Gabriel Nicolas Dauvet, Marquis de Dauvet-Maineville (16 September 1751 – 17 November 1819), was a French aristocrat and soldier.

==Early life==
Dauvet was born on 16 September 1751 at the Château de Mainneville, a commune in the Eure department in Normandy in northern France. He was a son of Marshal Louis-Nicolas Dauvet de Mainneville (1717–1781) and his wife Marie-Angélique Groulard de Bogeffroy (1712–1790), a daughter of Guillaume Groulard, Marquis de Bogeffroy.

==Career==
After the start of the French Revolution, he emigrated away from France for which he was sentenced to death in absentia on 15 July 1793 at the main court of the Seine-Maritime department. At the first Bourbon Restoration, he returned to his native country and received the rank of Maréchal de camp.
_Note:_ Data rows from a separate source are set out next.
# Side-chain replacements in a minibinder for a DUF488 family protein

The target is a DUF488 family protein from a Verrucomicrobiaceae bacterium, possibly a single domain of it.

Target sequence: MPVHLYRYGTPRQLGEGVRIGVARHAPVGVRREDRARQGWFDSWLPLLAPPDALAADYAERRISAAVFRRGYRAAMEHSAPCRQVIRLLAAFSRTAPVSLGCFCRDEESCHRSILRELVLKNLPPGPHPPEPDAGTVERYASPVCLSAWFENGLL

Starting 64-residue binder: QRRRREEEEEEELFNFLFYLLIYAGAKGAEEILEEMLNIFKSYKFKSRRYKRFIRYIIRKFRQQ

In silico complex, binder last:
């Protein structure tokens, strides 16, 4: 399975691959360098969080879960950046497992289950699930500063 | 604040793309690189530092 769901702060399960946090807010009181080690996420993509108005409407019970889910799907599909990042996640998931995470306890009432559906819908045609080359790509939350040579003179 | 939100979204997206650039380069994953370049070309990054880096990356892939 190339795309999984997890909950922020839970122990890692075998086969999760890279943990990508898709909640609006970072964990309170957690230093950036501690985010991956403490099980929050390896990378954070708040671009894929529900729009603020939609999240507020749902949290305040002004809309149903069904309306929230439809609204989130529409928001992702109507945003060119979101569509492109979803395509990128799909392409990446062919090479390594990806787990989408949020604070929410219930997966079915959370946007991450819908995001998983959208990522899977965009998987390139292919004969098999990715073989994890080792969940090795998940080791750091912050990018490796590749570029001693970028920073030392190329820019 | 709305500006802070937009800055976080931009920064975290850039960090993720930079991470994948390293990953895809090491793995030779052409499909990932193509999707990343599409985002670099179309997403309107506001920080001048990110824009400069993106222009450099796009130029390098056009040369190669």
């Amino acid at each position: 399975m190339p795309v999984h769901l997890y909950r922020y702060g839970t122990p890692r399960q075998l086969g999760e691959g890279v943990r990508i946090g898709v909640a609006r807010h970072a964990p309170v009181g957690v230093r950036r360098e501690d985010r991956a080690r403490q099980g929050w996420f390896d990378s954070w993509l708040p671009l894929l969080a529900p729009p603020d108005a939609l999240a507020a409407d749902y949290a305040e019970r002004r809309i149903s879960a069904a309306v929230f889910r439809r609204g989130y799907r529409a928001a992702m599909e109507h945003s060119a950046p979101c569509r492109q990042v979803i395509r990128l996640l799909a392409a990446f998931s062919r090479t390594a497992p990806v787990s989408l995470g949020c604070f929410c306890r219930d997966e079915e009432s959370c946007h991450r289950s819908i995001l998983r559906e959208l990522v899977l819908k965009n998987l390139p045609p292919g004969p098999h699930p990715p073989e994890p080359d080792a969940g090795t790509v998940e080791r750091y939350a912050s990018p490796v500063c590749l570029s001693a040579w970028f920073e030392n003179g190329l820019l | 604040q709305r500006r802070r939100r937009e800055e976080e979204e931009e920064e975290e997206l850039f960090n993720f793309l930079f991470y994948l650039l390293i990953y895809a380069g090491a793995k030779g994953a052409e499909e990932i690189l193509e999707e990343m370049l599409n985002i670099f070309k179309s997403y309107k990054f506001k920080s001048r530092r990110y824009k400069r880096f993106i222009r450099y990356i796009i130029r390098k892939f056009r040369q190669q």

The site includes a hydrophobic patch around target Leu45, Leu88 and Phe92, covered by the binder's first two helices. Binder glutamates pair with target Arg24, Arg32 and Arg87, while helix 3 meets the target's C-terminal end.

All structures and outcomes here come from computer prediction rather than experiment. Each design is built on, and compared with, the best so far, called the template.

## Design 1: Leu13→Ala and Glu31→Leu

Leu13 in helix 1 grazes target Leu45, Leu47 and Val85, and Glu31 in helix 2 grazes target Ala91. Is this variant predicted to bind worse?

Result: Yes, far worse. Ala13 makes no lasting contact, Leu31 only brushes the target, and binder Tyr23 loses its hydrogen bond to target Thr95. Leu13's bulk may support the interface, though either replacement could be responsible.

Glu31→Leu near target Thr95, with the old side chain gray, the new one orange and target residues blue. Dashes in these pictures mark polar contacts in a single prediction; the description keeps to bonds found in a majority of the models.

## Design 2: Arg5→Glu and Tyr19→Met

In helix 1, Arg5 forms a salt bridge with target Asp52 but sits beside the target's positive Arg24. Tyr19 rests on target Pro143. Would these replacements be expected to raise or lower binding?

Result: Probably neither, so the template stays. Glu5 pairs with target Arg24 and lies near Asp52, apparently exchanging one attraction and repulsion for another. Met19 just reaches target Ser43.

He was made a Chevalier of the Order of Saint Louis and awarded the Decoration of the Lily. In 1815, his portrait was painted by Georges Rouget.

==Personal life==
In 1801 he married Marie-Françoise Vachon de Belmont-Briançon. Together, they were the parents of:

- Marie Françoise Dauvet de Mainneville (1802–1824), who married Honoré Théodoric d'Albert de Luynes, 8th Duke of Luynes, in 1822.
- Louis-Nicolas Dauvet de Mainneville (1807–1864).

Dauvet died on 17 November 1819 in Mainneville at the age of 68.

===Descendants===
Through his daughter Marie, he was a grandfather of Honoré-Louis d'Albert de Luynes, Duke of Chevreuse (1823–1854), who married Julie Valentine de Contades (1824–1900), a daughter of Jules Gaspard Amour de Contades (son of François-Jules de Contades) and Gabrielle Adèle Alexandrine Amys du Ponceau.